The government are using the chaos to push through and accelerate their long held intention to push us to the American system, which sends more than twice we do per head of population. Around 10% of their budget is sucked out by fraud and 30% of their budget is taken up in administration, shareholder profit, and chief executive pay-outs. That is a hugely expensive and a worse performing system that the government is copying. Clearly it is not being done on moral, ethical, economical or evidence-based grounds. It is an agent for private corporations to facilitate looting of our national assets.
That brings us to the white paper and the health bill. The lessons they have learnt is to normalise what we saw as disaster medicine; one element of that is to get doctors and nurses to work outside of their clinical competence and experience, and they see this as a positive outcome. If you don’t have well-trained staff, there is a greater risk to patient safety.
Dr Bob Gill explains how replicating the American system incentivises NHS employees to act against the patients’ interests. For example, as a GP, Dr Gill may be given a quota of referrals that he is allowed to make to stay within the budget. If he exceeds that budget quota, he will not be entitled to his bonus. This can have a negative effect on his behaviour as a GP.
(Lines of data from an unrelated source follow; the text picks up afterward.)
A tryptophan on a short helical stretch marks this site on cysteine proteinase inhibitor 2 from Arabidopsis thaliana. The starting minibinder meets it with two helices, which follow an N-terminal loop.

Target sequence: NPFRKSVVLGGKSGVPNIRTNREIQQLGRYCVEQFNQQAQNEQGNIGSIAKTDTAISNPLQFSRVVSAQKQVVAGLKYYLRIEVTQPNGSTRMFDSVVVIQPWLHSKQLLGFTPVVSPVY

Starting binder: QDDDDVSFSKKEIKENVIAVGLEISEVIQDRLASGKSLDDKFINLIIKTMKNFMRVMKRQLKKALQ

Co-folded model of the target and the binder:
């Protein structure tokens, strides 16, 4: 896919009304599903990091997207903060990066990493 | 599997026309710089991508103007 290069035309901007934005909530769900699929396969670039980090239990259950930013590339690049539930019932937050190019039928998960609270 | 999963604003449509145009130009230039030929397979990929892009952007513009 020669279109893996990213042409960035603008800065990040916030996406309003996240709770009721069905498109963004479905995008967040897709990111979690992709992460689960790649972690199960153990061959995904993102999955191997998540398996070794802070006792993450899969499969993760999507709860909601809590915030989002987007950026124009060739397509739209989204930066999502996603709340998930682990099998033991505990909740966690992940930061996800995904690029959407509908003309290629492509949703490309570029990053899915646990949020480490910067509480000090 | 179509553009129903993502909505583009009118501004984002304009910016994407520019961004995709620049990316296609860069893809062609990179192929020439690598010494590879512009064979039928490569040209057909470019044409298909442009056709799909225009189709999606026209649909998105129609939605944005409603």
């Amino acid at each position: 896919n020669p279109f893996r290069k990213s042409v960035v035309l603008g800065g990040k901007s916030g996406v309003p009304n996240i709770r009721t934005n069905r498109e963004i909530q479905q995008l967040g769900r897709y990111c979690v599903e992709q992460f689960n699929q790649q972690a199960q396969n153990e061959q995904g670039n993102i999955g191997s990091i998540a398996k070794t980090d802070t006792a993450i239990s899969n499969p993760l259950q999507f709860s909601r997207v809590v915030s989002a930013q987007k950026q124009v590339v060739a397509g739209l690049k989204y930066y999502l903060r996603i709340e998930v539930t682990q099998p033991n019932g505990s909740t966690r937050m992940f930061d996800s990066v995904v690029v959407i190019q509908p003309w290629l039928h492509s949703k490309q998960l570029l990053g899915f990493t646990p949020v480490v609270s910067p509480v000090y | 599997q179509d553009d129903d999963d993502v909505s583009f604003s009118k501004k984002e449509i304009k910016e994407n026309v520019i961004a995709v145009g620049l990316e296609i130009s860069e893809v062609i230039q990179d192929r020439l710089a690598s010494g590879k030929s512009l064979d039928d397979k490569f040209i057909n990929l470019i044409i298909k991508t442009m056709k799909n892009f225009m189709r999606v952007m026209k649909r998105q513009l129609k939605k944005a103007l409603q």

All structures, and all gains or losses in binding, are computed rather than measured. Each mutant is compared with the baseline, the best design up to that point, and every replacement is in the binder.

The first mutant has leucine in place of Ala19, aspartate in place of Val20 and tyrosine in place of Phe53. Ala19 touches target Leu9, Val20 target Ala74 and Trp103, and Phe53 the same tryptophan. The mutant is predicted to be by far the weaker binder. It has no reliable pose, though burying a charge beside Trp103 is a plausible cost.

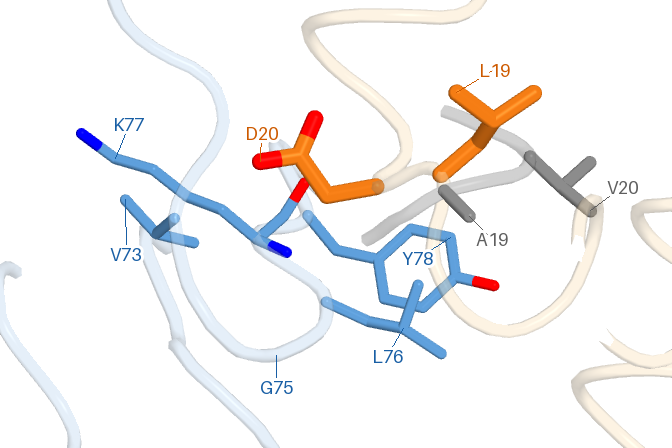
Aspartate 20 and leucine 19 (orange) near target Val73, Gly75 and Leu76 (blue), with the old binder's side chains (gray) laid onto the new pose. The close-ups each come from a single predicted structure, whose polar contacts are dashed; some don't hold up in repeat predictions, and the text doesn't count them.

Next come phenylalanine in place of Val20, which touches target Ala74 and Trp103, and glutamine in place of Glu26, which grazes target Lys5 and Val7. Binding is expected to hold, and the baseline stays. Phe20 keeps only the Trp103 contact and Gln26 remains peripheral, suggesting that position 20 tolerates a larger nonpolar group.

In order to achieve these US-style changes, they need to break the connection between patients and their GP, and the pandemic has helped with that. GPs were ordered en masse to put up barriers to access; patients were not allowed ot see the GPs face to face. There may be a public health argument for that, but there are ways to mitigate that. The government saw this as an opportunity to erode the doctor-patient relationship.
Part of the reforms are to further replace doctors with non-doctors. The right to see the doctor which has been there since 1948, is being removed. Funding is allocated for these organisations of GPS not to hire more doctors when a doctor retires or leaves, but to hire non-doctor substitutes. This is dangerous because the less qualified person you see as your first port of call, the greater the blind spot and the greater the risk of misdiagnosis and harm for the patient.
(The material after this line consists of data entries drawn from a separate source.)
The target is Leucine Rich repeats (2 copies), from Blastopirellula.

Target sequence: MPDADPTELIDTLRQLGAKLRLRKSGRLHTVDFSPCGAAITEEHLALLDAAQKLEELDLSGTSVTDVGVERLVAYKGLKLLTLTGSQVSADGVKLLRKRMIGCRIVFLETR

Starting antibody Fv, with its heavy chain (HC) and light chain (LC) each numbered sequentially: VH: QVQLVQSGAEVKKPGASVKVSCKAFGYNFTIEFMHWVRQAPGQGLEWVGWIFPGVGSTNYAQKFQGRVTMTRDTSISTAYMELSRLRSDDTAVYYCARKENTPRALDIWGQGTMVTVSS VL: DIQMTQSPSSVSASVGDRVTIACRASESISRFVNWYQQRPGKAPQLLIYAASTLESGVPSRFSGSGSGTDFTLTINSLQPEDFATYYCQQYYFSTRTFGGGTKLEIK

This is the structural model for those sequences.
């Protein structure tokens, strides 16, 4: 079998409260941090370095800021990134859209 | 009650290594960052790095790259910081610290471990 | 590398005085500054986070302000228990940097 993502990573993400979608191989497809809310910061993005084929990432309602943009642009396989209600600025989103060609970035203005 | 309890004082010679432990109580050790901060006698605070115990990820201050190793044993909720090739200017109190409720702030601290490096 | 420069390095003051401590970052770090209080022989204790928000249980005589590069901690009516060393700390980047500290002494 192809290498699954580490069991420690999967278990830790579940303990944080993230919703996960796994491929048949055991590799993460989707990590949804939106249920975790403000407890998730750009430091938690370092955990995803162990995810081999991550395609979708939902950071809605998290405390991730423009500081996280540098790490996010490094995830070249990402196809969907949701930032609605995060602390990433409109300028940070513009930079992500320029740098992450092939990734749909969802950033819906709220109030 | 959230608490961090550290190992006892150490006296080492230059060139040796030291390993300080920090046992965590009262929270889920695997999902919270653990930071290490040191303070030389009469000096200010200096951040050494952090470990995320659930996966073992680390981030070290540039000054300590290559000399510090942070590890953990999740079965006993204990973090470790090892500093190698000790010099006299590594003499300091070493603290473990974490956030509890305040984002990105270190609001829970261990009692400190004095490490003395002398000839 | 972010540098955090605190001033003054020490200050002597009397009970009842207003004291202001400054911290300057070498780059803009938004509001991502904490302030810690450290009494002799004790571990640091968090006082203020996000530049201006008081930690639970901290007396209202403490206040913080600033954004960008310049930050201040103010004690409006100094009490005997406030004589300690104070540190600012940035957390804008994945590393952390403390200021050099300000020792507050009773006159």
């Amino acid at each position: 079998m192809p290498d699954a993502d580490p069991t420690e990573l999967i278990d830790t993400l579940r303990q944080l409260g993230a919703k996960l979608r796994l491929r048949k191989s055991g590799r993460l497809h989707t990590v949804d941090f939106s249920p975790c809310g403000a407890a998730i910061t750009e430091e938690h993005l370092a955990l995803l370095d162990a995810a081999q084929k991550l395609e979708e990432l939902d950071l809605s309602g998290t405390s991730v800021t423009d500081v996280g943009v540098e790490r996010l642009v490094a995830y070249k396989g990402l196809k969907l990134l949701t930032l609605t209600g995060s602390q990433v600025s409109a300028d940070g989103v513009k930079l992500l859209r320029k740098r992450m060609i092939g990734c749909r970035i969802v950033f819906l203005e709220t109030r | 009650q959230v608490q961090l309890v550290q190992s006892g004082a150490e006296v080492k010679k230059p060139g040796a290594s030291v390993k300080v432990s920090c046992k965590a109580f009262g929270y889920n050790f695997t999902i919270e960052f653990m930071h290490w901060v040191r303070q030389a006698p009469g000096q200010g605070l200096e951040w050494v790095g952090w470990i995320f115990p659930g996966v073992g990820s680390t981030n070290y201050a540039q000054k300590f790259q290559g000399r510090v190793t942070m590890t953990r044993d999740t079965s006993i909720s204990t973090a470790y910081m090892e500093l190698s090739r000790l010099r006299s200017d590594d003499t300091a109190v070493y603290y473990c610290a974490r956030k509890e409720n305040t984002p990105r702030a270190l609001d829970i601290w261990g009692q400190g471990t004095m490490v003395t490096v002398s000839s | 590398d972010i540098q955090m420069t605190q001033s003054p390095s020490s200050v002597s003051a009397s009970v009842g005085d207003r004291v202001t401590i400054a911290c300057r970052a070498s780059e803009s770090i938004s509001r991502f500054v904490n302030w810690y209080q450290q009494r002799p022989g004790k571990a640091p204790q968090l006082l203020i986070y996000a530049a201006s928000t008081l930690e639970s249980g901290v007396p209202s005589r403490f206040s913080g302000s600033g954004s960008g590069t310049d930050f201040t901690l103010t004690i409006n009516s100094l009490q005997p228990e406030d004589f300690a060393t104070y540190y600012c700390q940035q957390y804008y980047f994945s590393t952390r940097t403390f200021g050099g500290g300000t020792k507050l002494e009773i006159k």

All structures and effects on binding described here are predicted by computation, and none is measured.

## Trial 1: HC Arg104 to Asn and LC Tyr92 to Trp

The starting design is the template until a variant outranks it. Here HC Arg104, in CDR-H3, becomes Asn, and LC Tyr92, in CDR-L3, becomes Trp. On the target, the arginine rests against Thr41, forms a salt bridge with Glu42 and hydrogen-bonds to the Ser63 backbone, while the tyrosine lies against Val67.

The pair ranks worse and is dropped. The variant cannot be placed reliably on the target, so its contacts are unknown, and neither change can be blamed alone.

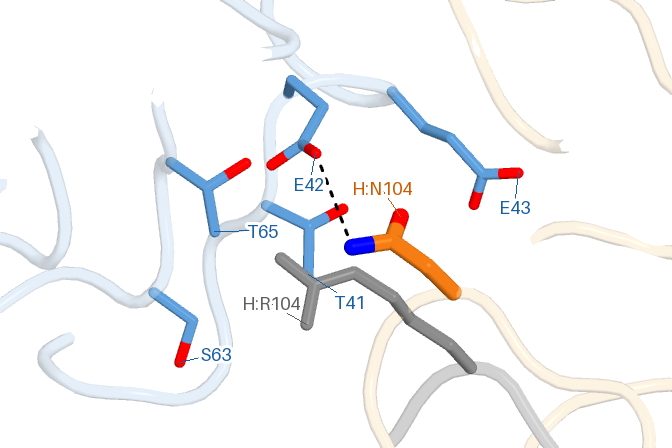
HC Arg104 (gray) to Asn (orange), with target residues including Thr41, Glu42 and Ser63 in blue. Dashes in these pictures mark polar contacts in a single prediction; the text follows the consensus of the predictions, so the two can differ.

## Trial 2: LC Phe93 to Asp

Arrangements are also being made to block access to the A&E. so, if you have an accident outside a local A&E department and you hobble in via the entrance, you will be turned away unless you have rung 111 first.
In summary, the government are learning all the wrong lessons from the pandemic, despite all the evidence that the private sector has failed and squandered billions. It means my patients are not getting treated well in hospital; they are often poorly treated, misdiagnosed on an increasing frequency, they are waiting longer for surgery which means they are unable to work, they are in pain for longer, they require more medication, they become economically inactive which has a ripple effect on the rest of the family and the economy.
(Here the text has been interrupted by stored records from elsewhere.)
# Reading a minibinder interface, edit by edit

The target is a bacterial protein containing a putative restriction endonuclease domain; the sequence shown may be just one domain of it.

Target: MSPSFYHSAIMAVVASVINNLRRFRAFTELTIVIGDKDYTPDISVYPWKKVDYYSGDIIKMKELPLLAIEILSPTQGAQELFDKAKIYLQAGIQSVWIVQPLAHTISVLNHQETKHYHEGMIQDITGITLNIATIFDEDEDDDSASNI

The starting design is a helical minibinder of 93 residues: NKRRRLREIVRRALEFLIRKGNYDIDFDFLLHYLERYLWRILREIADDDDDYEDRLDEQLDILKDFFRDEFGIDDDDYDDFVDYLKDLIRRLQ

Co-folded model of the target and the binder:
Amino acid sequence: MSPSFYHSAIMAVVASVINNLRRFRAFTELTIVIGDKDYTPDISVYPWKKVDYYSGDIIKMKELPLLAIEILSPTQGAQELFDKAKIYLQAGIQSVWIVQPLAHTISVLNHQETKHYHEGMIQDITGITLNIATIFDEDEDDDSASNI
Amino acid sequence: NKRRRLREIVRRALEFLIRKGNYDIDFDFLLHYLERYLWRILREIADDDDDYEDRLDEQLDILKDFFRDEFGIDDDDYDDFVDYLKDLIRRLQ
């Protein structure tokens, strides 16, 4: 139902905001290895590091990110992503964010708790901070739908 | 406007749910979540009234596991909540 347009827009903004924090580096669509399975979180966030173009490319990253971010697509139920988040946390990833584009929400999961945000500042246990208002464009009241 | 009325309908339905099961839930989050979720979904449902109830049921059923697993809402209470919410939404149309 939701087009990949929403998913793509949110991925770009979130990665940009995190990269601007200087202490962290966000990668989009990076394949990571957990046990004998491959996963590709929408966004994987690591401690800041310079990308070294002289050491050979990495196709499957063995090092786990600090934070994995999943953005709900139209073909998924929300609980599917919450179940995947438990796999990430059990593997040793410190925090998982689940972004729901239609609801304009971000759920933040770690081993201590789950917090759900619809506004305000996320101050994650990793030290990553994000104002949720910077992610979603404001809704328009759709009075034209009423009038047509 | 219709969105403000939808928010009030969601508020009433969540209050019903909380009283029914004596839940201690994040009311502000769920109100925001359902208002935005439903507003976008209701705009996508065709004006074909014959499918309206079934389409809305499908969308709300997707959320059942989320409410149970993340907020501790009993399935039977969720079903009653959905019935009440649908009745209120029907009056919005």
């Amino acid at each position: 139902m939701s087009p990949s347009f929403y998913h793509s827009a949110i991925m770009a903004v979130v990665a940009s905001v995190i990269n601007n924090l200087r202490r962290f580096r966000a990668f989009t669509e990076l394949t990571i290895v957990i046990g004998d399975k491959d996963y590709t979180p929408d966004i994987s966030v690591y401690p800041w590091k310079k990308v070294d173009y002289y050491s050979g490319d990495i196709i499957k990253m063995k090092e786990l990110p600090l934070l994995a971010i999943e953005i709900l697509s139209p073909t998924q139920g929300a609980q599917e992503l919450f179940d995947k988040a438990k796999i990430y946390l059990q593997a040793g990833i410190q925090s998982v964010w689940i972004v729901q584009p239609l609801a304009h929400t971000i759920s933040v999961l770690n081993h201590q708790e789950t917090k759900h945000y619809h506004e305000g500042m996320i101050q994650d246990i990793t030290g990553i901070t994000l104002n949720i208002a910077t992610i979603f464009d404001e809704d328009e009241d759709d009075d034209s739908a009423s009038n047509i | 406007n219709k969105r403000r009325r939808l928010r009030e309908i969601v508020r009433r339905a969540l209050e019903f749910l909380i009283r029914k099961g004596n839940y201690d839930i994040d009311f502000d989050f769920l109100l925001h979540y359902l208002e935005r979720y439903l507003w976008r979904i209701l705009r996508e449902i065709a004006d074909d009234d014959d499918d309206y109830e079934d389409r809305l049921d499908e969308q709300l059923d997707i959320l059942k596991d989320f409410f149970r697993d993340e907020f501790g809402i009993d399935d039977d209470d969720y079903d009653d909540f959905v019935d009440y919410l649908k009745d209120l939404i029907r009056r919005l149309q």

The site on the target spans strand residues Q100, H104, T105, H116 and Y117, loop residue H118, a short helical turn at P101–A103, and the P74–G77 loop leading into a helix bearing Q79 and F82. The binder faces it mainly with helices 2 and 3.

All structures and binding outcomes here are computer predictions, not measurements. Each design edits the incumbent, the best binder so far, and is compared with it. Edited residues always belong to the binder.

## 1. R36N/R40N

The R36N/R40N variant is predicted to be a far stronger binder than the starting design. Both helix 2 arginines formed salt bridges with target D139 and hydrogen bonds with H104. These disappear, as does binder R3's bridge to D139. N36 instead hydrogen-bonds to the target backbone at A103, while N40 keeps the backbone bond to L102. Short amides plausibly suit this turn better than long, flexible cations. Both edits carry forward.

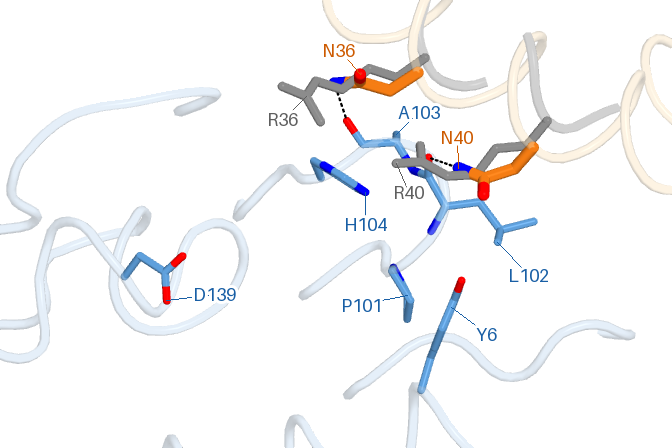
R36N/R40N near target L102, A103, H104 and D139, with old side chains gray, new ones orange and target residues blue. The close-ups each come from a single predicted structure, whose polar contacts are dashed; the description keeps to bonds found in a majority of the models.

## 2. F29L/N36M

We must not keep framing this as a gov just making a mistake. Our govts over consecutive decades have acted against the interest of the population to replicate a dysfunctional, dystopian, twice as expensive patient-harming system.
Dr Brar and Dr Gill responded to questions from the audience, including how to save the NHS with the Tory government and many Labour MPs that are pro-privatisation, how campaigners across the country join to oppose privatisation, what the impact of the gap is between not having a fully functioning NHS nor a functioning private-insurance based health service, and more.